Less than a year after the accident sidetracked his first attempt to scale Mt. Rainier, on June 14, 2008, he found himself climbing the 14,411-foot Washington peak.
“We got to 12,500 feet, and didn’t go to the top because of avalanche conditions,” Healy said.
A grueling test followed in the Ecuadorean Andes in November — spring in the tropic latitudes. Healy joined a party that went up Cayambe, 18,996 feet, on Nov. 14, and on Nov. 18 he and his party reached the summit of Cotopaxi, at 19,347 feet.
“The descent of Cotopaxi was steep and you tend to lean back parallel to the slope,” Healy said. “But that’s completely wrong — the guides yell, ‘Stand up straight.’ You have to be perpendicular to the slope so your crampons bite into the ice.”
On Nov. 21, Healy’s party began climbing the 20,701-foot-high Chimborazo in the Ecuadorean Andes.
“We turned back at 19,500 feet. It was our third climb in a week, we were tired and the weather turned bad. So we did some rock climbing at a lower level near Chimborazo,” he said. One learns to be pretty cautious regarding weather and physical condition, Healy noted.
Joyce joined him on a trek to the Kilimanjaro summit [Uhuru Peak at 19,340 feet] in Tanzania on Feb. 15 this year.
“You don’t need mountaineering skills for Kilimanjaro, but on the last day it’s eight hours to the summit and five or six hours down to the lower camp,” Healy said.
In March of this year, Healy did some ice climbing at Mt. Washington — “Really fun,” he said.
The next big test was the June 2-22 climb of Alaska’s Denali.
“You have to carry about 135 pounds of gear, food for 20 days — 65 pounds on your back and another 65 or 75 pounds on a sled for most of the way up the Kahiltna Glacier,” he said. The climb is in stages, with a base camp at 14,000-feet elevation and a high camp at 17,200 feet.
“You can really only do about 1,000 feet a day, and you have to take a couple of days to get used to the altitude,” he explained. “On summit day, you don’t carry much at all. It’s nine hours up and four hours down to the camp.”
Denali, at 20,320 feet, is the tallest mountain in North America and its ascent is required of Everest climbers.
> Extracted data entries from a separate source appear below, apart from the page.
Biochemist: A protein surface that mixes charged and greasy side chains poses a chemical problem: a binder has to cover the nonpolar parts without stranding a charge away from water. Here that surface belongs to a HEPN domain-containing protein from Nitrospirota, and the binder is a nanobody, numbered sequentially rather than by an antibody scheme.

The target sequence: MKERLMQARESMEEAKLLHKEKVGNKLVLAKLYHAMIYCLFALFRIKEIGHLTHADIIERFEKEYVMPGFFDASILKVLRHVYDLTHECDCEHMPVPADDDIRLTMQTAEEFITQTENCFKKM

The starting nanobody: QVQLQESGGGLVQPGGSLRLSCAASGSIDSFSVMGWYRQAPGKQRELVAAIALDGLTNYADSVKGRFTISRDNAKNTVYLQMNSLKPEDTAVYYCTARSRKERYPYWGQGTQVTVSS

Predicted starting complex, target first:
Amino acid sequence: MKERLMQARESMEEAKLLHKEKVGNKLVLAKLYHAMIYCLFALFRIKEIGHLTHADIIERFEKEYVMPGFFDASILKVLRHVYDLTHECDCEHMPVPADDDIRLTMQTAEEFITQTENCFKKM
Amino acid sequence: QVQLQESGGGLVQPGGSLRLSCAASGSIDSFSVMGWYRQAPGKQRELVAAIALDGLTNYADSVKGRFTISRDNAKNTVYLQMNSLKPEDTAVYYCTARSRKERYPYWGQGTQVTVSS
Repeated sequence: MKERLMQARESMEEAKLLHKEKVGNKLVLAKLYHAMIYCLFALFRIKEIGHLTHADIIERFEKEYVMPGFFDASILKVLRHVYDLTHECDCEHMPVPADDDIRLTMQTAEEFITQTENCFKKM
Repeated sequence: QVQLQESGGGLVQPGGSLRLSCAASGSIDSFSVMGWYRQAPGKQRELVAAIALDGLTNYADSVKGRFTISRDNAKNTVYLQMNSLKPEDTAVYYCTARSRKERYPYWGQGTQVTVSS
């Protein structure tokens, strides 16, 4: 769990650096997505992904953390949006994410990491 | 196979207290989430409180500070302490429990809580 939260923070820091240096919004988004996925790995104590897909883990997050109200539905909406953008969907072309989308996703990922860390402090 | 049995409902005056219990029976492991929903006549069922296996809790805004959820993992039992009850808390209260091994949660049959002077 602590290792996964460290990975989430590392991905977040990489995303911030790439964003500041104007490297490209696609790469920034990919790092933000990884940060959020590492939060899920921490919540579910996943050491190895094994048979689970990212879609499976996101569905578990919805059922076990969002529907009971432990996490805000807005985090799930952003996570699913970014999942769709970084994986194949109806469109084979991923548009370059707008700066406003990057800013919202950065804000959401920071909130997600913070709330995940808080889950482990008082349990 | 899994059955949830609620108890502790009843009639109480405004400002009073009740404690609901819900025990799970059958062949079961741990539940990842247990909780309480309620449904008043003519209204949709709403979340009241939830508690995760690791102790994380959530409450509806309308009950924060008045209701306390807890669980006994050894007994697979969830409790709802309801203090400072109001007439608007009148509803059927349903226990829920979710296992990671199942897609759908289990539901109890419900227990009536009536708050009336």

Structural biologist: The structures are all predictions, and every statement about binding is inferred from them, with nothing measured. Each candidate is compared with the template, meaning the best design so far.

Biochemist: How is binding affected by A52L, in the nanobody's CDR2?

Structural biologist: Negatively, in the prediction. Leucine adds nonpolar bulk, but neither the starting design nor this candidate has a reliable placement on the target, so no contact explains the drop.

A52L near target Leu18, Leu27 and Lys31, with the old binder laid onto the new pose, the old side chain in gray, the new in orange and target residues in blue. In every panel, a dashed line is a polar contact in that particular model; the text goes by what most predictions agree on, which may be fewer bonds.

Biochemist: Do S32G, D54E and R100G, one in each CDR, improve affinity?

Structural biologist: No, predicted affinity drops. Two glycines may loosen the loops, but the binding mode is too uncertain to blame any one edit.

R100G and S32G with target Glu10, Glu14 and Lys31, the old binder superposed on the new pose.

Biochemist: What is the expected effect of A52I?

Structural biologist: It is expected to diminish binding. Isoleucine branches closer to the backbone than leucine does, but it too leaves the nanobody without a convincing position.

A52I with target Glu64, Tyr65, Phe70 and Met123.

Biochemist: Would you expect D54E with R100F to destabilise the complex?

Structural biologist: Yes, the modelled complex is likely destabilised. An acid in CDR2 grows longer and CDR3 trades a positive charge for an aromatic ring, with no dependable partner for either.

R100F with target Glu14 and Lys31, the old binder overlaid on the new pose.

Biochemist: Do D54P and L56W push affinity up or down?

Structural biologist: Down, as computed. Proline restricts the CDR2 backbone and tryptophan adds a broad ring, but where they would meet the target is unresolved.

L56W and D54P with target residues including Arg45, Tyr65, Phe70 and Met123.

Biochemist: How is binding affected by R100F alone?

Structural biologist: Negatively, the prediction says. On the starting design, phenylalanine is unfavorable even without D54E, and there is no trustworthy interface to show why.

Healy is, of course, aware of the danger of mountaineering, and he knows of the tragic death of Clifton Maloney, the husband of Congressmember Caroline Maloney, 71, who died Sept. 25 at a base camp after reaching the summit of Cho Oyu, the 27,000-foot Himalayan peak.
Mountaineering is a costly sport, even for the affluent. Everest is especially expensive. It costs about $65,000 for each member of a climbing party, of which $10,000 or more goes to the Nepalese government, and nearly another $65,000 for transportation, tips for Sherpas and other costs, Healy said. He hopes to get sponsors to help him defray the expense.
“I think I’m the only person with a hip replacement to climb Everest,” he said, noting his intention to ask the manufacturers of the hip hardware to sponsor his Everest project. Healy will also solicit Chelsea Piers, where he has been getting into top shape for Everest’s 29,035-foot (5.5-mile elevation) climb.
Healy is putting together a Web site — www.HipHopEverest.com — which he hopes to put online in January.
“I’m thinking of writing a piece entitled, ‘A Funny Thing Happened on the Way to Everest,’ ” he quipped.